[[ SUPPLIED MATERIAL, beginning ]]

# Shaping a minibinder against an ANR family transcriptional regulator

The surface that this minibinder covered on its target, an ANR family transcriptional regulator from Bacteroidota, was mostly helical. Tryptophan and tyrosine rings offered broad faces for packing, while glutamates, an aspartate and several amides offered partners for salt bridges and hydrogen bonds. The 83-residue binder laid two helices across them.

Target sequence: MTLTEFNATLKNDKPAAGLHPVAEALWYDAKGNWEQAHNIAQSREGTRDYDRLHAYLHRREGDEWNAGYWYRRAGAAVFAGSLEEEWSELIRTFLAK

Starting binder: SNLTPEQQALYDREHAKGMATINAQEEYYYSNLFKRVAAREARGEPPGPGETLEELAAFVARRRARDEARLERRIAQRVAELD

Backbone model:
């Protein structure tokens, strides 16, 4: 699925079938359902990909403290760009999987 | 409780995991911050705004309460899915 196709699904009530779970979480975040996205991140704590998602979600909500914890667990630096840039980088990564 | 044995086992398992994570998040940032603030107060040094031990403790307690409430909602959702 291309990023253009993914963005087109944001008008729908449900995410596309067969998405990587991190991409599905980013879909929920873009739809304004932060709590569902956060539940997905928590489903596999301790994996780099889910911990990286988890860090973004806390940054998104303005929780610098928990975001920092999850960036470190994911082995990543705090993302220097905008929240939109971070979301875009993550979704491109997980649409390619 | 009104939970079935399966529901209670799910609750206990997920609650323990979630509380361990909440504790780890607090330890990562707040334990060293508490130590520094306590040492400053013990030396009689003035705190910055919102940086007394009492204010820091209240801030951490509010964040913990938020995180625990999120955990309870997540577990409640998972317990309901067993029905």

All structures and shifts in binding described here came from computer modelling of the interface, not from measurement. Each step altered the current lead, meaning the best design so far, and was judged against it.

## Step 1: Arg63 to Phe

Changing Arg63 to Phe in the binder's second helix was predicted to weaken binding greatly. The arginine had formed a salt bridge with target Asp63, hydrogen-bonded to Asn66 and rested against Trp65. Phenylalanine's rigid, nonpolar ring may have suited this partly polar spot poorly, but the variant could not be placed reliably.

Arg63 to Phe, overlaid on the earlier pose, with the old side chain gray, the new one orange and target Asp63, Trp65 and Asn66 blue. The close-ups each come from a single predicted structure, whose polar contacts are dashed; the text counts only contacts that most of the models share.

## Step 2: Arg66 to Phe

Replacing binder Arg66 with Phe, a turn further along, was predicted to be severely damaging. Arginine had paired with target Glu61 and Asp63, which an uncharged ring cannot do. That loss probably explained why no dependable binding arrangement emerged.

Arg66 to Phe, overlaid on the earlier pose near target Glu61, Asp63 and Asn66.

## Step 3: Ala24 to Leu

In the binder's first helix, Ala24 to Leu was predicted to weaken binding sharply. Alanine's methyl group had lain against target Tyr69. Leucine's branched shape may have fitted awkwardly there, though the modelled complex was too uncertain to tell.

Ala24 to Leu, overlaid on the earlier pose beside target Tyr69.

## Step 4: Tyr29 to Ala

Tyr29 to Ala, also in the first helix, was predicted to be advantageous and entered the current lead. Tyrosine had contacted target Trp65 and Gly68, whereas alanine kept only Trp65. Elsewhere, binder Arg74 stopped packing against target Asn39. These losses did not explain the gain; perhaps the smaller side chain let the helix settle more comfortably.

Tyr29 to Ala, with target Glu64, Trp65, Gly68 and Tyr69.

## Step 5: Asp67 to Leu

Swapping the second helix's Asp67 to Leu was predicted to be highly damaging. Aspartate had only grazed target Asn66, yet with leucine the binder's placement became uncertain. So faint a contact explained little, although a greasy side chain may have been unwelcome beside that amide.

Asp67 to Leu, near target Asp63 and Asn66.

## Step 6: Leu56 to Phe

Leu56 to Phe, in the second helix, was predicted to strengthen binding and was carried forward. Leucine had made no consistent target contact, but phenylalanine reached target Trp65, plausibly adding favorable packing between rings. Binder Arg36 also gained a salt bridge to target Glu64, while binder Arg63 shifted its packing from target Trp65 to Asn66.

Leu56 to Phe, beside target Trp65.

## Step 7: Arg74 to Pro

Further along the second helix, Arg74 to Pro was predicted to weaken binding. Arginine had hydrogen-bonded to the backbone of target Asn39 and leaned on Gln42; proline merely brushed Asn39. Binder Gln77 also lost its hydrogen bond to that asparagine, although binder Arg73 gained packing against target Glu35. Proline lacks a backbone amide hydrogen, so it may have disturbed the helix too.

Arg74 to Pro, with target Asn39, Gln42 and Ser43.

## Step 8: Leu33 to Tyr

[[ SUPPLIED MATERIAL, end ]]

## YOUR GOAL:
What you return must be an exact retyping of the lines above starting at the line with "Asp67 to Leu, near target Asp63 and Asn66." and ending at the line with "## Step 7: Arg74 to Pro", and nothing besides.

## TASK ANSWER:
Asp67 to Leu, near target Asp63 and Asn66.

## Step 6: Leu56 to Phe

Leu56 to Phe, in the second helix, was predicted to strengthen binding and was carried forward. Leucine had made no consistent target contact, but phenylalanine reached target Trp65, plausibly adding favorable packing between rings. Binder Arg36 also gained a salt bridge to target Glu64, while binder Arg63 shifted its packing from target Trp65 to Asn66.

Leu56 to Phe, beside target Trp65.

## Step 7: Arg74 to Pro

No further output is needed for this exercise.